Бородатый человечек в пенсне, должно быть, заметил, с каким почтением я разглядываю Аполлинера, поскольку встал со своего места, подошел и положил руку мне на плечо.
— Держитесь подальше от этого человека, — тихо произнес он мне на ухо, — он утверждает, что он Кайзер.
Мое сострадание к раненому поэту, казалось, отражалось в безрадостных маленьких фермах, мелькавших мимо. Мы видели, как гонят домой коров с пастбища, как вокруг вечерних костров на корточках сидят цыгане, как за знаменем и открывшим рот барабанщиком маршируют солдаты.
Один раз мы услышали гармонику, но разглядели только белую стену угольной копи.

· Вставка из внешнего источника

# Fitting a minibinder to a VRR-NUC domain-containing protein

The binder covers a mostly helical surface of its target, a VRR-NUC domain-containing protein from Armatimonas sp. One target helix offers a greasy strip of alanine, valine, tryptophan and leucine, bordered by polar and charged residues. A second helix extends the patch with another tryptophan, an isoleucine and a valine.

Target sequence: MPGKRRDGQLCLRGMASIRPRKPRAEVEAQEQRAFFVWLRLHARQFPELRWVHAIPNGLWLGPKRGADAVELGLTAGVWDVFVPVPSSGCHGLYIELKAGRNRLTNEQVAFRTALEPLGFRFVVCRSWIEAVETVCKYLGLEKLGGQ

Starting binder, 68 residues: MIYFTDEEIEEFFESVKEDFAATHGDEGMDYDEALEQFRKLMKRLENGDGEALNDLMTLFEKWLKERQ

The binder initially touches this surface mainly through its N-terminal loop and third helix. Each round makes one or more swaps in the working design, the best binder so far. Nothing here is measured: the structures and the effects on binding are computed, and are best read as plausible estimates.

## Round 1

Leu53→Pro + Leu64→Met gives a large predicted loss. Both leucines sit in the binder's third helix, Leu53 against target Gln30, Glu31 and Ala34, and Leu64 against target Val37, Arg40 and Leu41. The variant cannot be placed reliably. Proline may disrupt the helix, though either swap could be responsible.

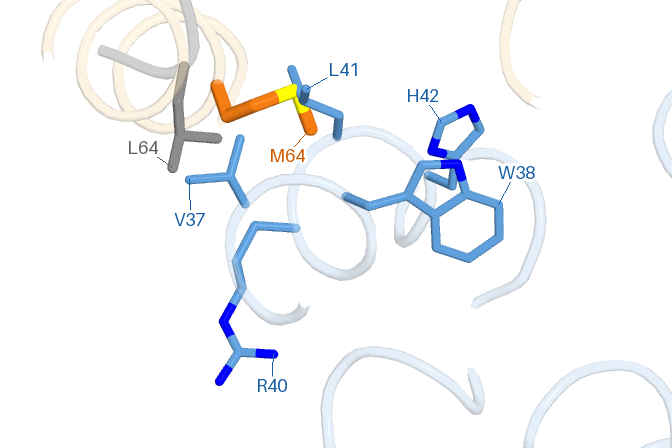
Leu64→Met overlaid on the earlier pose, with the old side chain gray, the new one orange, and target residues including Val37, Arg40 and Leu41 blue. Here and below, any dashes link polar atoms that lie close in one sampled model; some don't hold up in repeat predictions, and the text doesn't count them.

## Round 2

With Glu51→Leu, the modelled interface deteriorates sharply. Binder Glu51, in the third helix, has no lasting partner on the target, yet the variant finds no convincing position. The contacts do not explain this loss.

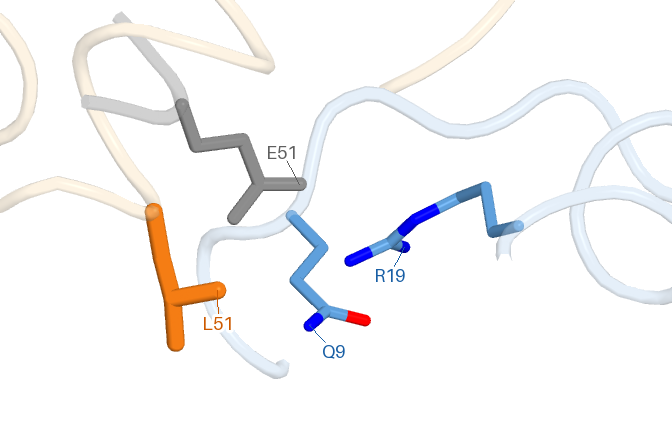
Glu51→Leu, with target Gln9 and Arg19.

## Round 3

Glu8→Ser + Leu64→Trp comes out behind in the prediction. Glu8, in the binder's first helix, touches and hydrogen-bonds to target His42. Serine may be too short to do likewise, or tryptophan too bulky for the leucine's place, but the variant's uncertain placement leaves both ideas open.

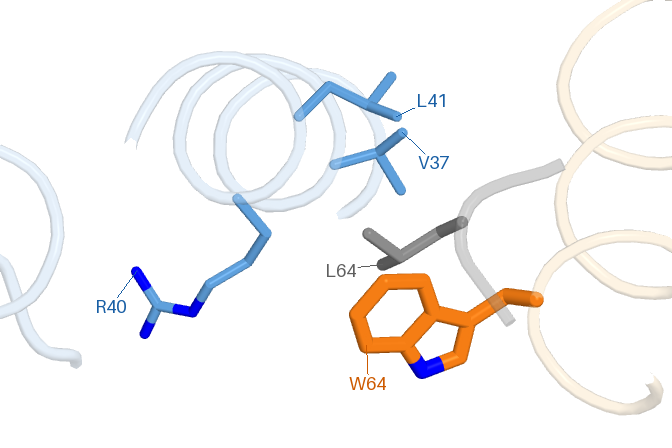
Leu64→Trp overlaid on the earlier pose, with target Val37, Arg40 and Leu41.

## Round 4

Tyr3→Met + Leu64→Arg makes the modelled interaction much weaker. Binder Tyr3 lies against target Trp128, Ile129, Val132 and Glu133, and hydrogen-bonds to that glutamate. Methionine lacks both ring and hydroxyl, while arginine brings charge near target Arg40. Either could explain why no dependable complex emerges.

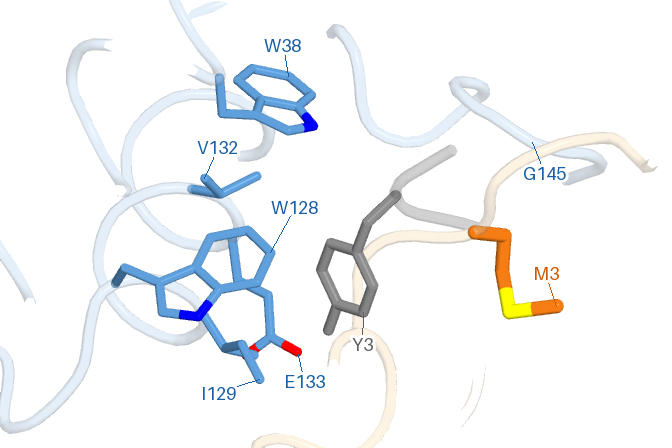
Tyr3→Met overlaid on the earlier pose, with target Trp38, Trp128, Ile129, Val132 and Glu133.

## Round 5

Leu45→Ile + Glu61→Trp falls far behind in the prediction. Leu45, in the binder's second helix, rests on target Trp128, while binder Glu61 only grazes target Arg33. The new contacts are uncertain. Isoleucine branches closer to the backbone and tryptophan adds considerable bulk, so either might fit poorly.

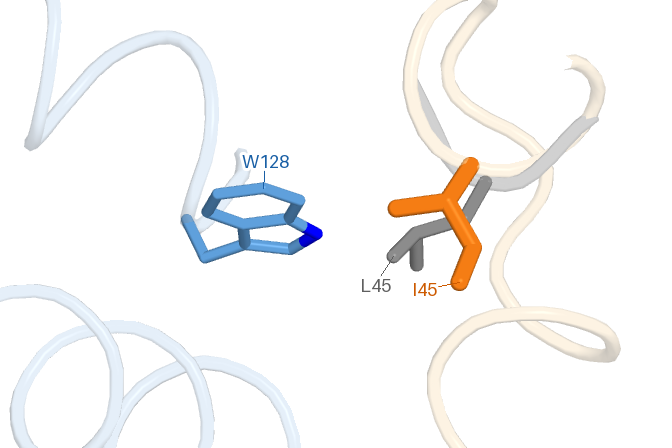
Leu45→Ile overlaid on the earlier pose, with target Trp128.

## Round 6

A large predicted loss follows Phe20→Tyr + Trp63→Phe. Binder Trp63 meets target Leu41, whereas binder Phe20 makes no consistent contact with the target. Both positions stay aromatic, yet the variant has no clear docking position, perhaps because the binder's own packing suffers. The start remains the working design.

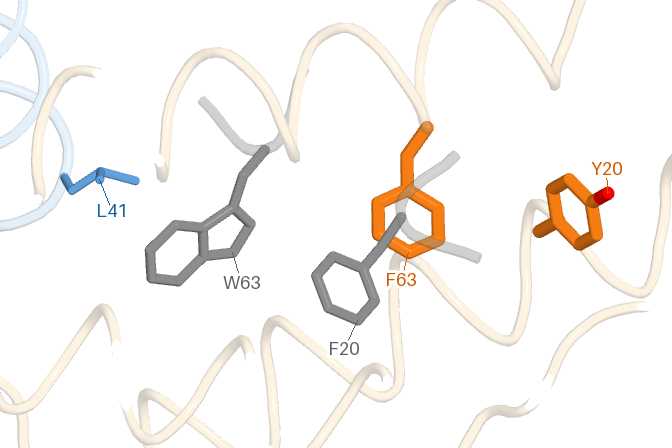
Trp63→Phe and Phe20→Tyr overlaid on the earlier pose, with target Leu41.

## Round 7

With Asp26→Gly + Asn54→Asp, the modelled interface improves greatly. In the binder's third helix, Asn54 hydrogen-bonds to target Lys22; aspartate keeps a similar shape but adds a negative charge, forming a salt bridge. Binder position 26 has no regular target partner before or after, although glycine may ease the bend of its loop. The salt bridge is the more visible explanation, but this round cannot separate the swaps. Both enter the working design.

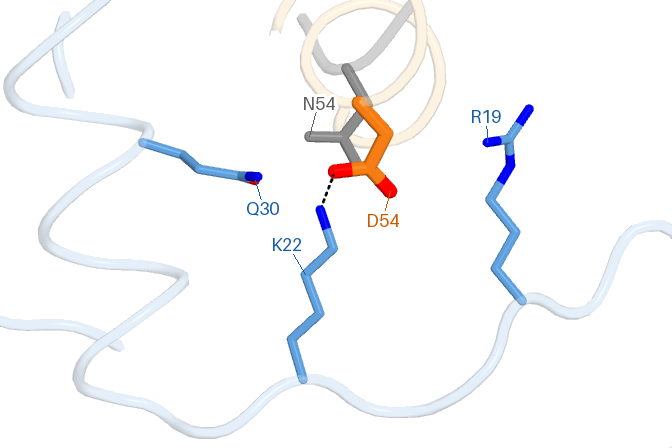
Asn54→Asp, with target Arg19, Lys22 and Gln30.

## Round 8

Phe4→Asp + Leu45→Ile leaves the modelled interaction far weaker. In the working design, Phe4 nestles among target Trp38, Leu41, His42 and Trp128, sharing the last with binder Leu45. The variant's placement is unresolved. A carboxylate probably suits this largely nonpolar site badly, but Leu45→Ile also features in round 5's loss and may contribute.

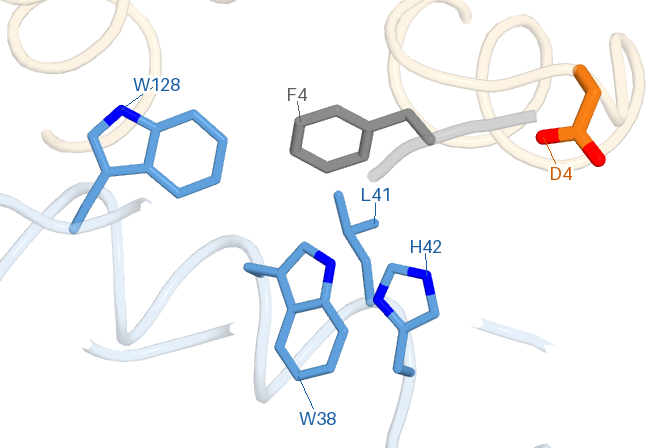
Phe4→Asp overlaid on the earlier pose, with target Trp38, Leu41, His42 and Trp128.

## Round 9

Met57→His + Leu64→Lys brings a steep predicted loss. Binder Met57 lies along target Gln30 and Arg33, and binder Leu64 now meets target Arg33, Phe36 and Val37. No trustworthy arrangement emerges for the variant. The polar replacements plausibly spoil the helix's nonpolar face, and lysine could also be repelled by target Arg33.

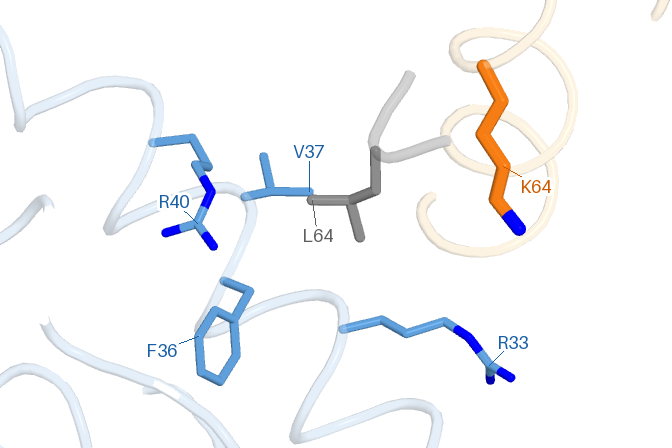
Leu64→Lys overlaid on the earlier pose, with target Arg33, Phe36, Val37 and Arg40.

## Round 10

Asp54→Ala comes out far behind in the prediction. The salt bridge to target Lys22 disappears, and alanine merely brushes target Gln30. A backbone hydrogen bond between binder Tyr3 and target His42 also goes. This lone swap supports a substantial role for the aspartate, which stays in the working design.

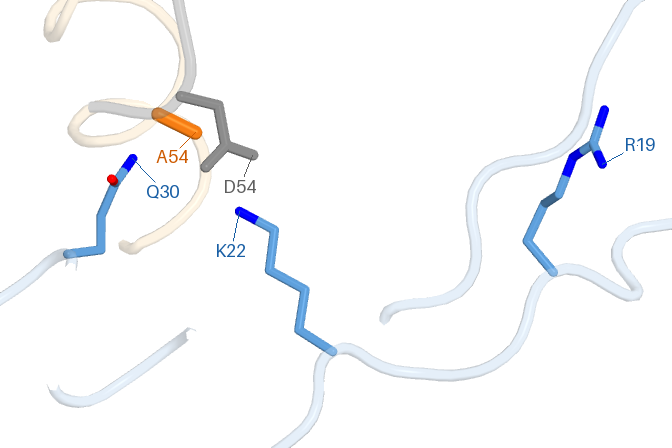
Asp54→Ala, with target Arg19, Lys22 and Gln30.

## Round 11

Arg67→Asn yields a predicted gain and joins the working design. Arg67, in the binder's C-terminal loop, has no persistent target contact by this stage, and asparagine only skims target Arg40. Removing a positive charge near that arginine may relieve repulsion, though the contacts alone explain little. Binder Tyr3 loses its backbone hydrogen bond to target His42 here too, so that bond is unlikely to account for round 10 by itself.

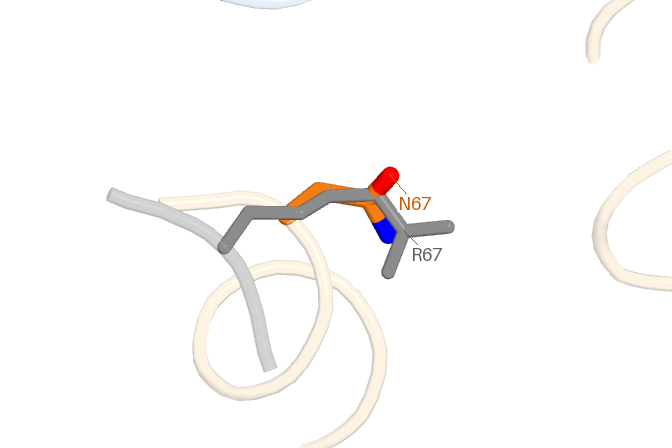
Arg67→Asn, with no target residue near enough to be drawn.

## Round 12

Временами Аполлинер выглядел сущим немцем — так, что на его забинтованной голове можно было легко вообразить тевтонский шлем, под носом — ласточкины крылышки усов, а в милых глазах — блеск дисциплинарного идиотизма. Он был Гийомом, Вильгельмом. Формы ветшают, преобразование — не всегда рост, в тенях кроется заложник-свет, а в пустынном полдне — бродяги-тени, бордовый цвет — в зелени лозы, зеленый — в наикраснейшем из вин.
Мы проехали город, где, как и в Ричмонде, у деревянных домов, с карнизов которых свисала глициния, цвела персидская сирень, а во дворах стояли женщины с садовыми ножницами и корзинками. Я увидел девушку с лампой у окна, шаркающего ногами под банджо старика-негра, увидел мула в соломенной шляпе.
Джойс сидел за кухонным столиком в первом купе направо — закопченной клетушке, — если входить в четвертый спальный вагон, считая от локомотива и тендера. Глаза его, увеличенные очками, казались золотыми рыбками, взад-вперед плававшими в круглом аквариуме. За его спиной была раковина, возле крана — кусок мыла, окно с кружевными занавесочками, пожелтевшими от времени. На зеленой стене, отделанной вагонкой, висело лилово-розовое Святое Сердце, позолоченное, открытка с фотографией купающейся красотки восьмидесятых — одна рука придерживает узел волос, другая вытянута над пухлым коленом, — и аккуратно вырезанный газетный заголовок «Объединенные Ирландия и Триест Принадлежат Италии, Заявил Мэр Керли В Фете».
Джойс говорил об Орфее, проповедовавшем зверям.
— Зазвенела дикая арфа, — слышал я, — и королевской поступью приблизился лось, великолепный под кроной своих рогов, и в глазах его — взгляд друида.